December 26, 2012
ELLENSBURG, Wash. -- Central Washington University's Central Theatre Ensemble (CTE) production of Icarus: A New Noh in English was selected to participate in the 44th regional conference of the Kennedy Center American College Theatre Festival (KCACTF) to be held in Sacramento, California, in February. Icarus was one of only four productions selected for the conference, out 217 productions submitted by 64 colleges throughout the region.
Icarus: A New Noh in English, directed by CWU Theatre Arts Professor George Bellah 3, was created after several years of intensive training in the style of traditional Japanese Noh theatre. It premiered on March 1, 2012, on CWU’s Ellensburg campus, and was subsequently performed at the Asian Studies Development Program International Conference, in Seattle, on March 30, 2012.

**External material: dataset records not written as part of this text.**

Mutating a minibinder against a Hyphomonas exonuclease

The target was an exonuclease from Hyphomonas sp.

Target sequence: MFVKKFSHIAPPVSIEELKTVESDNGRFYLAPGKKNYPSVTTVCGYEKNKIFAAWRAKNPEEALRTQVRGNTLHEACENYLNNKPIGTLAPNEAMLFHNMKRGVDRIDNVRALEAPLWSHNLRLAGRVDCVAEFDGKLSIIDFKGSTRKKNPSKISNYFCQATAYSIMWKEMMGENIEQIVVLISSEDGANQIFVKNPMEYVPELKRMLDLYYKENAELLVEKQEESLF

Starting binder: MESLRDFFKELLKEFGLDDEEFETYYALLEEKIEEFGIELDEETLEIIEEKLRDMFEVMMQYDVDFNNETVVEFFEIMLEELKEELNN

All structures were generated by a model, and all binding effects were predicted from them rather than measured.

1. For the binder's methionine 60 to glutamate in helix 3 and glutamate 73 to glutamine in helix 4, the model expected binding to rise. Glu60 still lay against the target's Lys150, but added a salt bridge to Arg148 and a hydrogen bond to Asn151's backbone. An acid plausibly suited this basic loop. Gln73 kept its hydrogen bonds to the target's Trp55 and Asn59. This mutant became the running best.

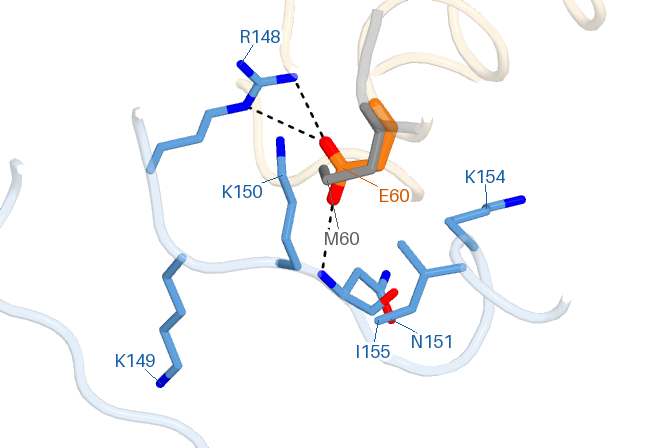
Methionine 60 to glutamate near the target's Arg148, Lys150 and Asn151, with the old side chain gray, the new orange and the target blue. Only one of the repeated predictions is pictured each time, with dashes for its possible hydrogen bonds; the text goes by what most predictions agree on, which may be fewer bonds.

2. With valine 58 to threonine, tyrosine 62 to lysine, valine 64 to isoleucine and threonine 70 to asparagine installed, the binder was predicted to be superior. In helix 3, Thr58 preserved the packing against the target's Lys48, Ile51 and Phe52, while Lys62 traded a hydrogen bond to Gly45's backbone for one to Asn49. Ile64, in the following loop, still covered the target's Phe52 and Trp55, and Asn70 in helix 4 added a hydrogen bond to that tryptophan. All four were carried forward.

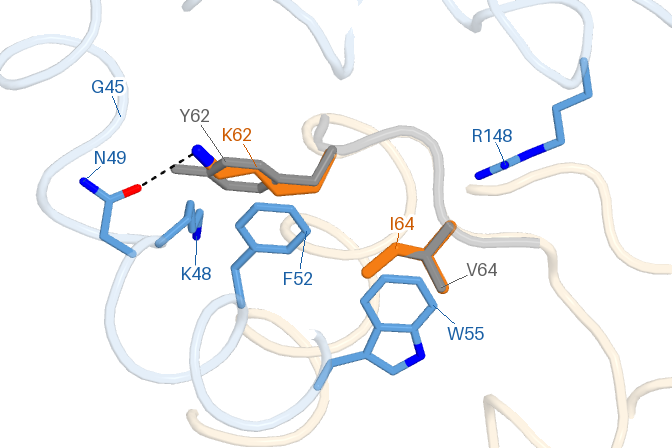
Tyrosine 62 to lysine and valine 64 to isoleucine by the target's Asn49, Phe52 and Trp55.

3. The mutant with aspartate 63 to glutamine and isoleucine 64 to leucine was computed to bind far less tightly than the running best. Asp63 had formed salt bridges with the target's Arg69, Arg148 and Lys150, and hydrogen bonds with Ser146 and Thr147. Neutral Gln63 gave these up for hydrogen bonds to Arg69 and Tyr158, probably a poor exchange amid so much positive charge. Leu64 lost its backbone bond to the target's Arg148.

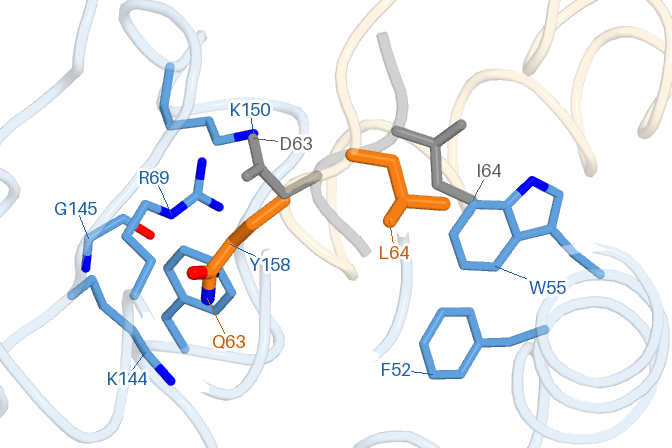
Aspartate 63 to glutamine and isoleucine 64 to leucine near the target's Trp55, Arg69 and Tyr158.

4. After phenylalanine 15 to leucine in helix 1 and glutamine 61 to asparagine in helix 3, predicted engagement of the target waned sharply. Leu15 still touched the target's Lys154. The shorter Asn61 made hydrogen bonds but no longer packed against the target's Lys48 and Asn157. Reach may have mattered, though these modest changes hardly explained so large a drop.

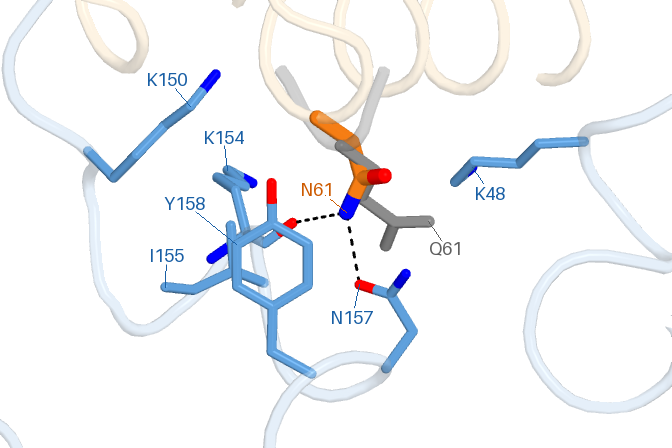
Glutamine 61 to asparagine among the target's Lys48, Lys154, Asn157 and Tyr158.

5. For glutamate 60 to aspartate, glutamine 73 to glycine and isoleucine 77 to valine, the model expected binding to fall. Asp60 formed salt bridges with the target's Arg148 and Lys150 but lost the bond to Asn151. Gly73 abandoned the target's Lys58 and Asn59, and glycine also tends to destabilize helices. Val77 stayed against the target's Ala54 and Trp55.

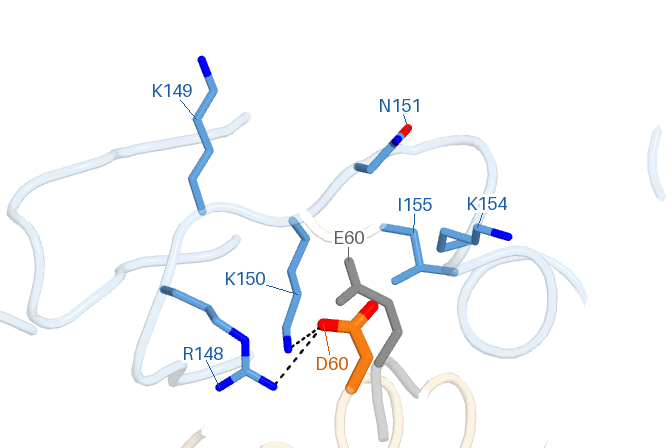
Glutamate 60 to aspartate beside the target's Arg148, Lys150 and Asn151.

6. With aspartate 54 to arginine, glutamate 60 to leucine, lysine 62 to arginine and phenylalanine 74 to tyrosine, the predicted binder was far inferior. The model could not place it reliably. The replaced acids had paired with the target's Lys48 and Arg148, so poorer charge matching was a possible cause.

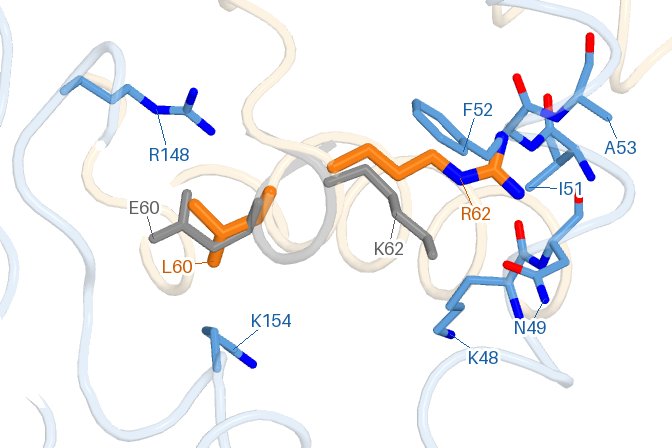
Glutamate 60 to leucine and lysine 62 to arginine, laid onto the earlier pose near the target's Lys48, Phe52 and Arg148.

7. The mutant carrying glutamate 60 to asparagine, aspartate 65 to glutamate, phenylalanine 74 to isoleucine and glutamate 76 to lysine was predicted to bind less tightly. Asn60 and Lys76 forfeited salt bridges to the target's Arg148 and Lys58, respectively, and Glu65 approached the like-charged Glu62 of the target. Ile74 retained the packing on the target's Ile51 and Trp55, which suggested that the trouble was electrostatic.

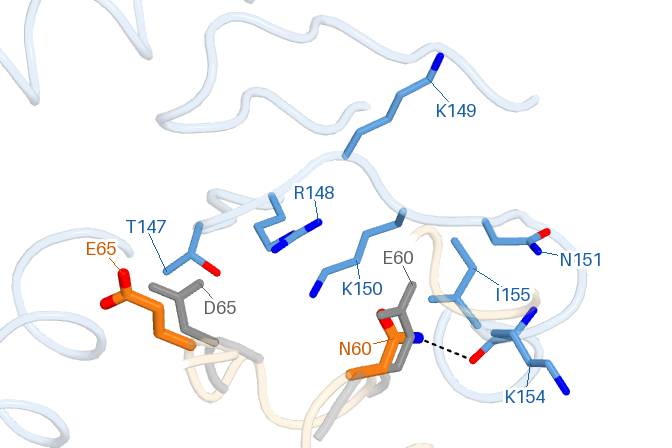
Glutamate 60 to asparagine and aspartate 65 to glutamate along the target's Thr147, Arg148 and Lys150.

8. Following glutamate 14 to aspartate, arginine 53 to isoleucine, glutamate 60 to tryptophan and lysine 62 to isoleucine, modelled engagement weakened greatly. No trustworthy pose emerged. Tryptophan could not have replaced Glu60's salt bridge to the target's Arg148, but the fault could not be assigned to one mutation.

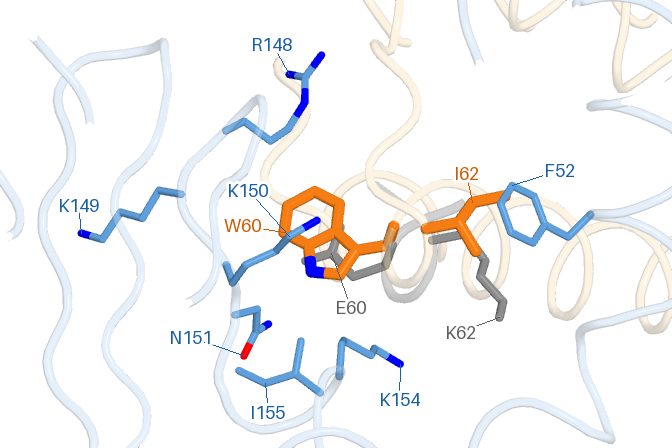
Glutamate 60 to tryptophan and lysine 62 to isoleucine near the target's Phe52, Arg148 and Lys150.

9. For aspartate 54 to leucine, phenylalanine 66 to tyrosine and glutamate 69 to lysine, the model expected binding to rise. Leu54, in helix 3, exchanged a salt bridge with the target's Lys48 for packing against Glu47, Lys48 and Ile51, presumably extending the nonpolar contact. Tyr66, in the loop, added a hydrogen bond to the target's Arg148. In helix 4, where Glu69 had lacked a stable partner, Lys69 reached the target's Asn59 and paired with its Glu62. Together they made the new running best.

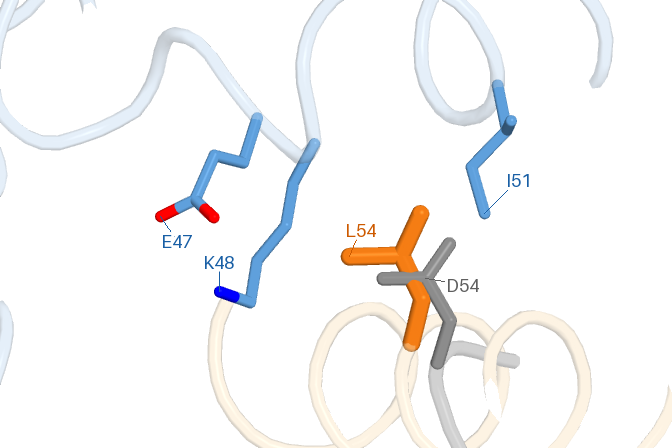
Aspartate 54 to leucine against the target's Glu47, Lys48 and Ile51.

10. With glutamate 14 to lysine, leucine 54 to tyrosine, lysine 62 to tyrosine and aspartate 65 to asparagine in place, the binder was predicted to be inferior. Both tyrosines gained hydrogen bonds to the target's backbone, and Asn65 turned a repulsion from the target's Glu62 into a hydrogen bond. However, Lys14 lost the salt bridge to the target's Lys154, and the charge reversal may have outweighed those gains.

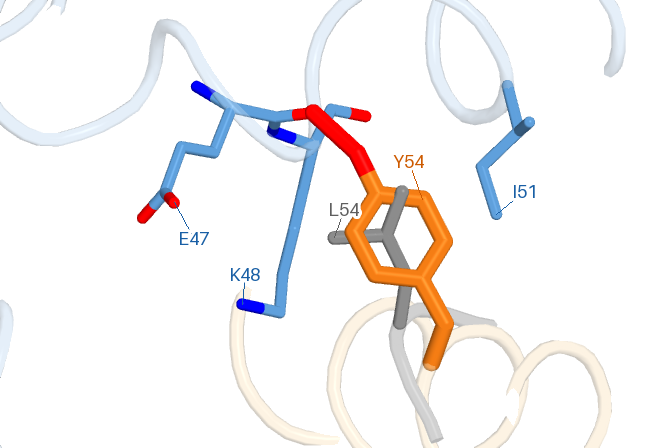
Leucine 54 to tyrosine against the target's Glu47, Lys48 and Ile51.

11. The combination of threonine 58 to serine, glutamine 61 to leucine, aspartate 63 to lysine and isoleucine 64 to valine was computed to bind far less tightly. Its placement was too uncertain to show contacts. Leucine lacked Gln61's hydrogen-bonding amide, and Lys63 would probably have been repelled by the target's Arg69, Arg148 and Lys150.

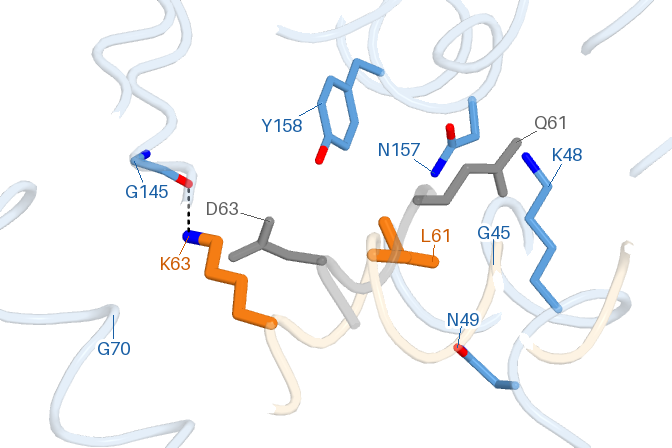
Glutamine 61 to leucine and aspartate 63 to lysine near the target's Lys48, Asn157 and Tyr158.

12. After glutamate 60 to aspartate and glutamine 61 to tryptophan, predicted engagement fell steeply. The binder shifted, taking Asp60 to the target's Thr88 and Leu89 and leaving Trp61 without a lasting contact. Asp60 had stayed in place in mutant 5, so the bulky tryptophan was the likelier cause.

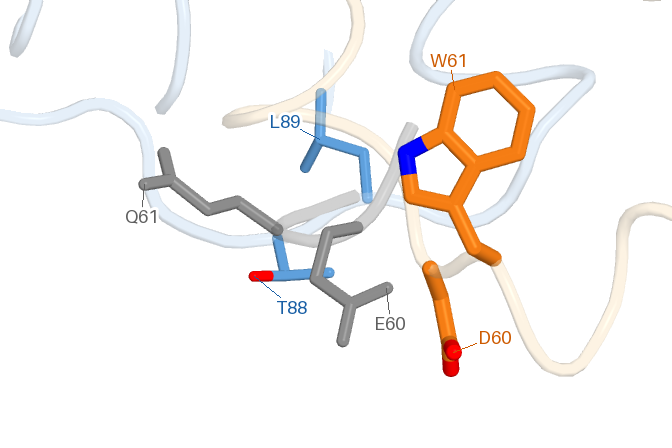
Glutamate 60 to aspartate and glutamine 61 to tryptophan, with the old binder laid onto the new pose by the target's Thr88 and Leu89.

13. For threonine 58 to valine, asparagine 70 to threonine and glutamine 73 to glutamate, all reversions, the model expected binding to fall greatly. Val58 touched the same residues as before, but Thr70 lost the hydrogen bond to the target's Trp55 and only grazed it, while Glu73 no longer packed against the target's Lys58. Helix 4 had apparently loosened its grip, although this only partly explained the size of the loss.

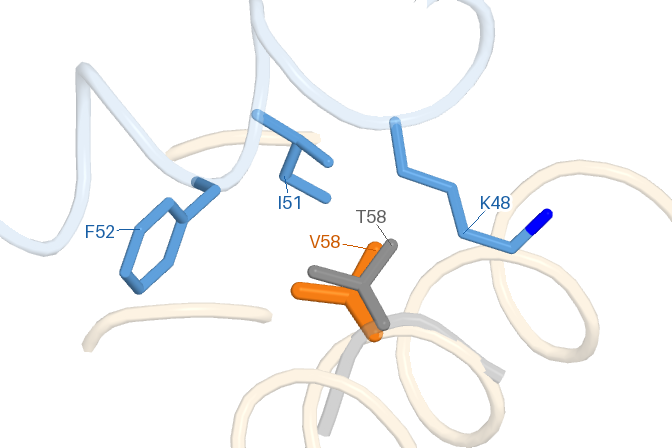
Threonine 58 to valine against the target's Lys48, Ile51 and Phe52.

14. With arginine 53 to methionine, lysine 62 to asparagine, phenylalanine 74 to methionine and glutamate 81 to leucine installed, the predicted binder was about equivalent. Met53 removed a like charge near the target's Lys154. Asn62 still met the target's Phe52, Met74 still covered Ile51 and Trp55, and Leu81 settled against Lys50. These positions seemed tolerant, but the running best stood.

Bellah was eager to fuse the Western myth and Eastern performance style together in a single piece of drama. He has studied the performance aspects of Noh, a form of classical Japanese dance theatre, with the Noh Training Project, in Bloomsburg, Pennsylvania, since 2008. He has spent considerable time in Japan studying with Noh teachers, including a month-long sojourn in Tokyo.
The play was written by Elise Forier-Edie, CWU theatre arts professor. She has won playwriting awards from the Columbia Entertainment Company, Artist Trust/Washington State Arts Commission, and others. Forier-Edie has twice been invited to develop her works at the National Playwright's Conference at the Eugene O'Neill Theatre Center in Waterford, Connecticut. Kevin Salfen, professor, University of the Incarnate Word, San Antonio, Texas, created a compelling score that deftly combines Eastern and Western musical motifs and provides a subtle counterpoint to the enduring themes of Icarus.
CTE last entered a production for festival consideration in fall 2007, and was invited to perform at the February 2008 KCACTF Region VII Festival held in Laramie, Wyoming. KCACTF Region VII consists of colleges and universities from Washington, Colorado, Wyoming, Montana, Idaho, Oregon, Alaska, northern Nevada, and northern California.
The goals of this national theater education program are to identify and promote quality in college-level theater production. Productions at the participating level are eligible for inclusion at the KCACTF regional festival and can also be considered for invitation to the KCACTF national festival at the John F. Kennedy Center for the Performing Arts in Washington, DC, and other awards, in the spring of 2013. Last year more than 1,300 productions were entered in the KCACTF involving more than 200,000 students nationwide.
CWU is the only state institution that offers a bachelor of fine arts in theatre and has 121 majors specializing in general studies, design and production, performance, and musical theatre.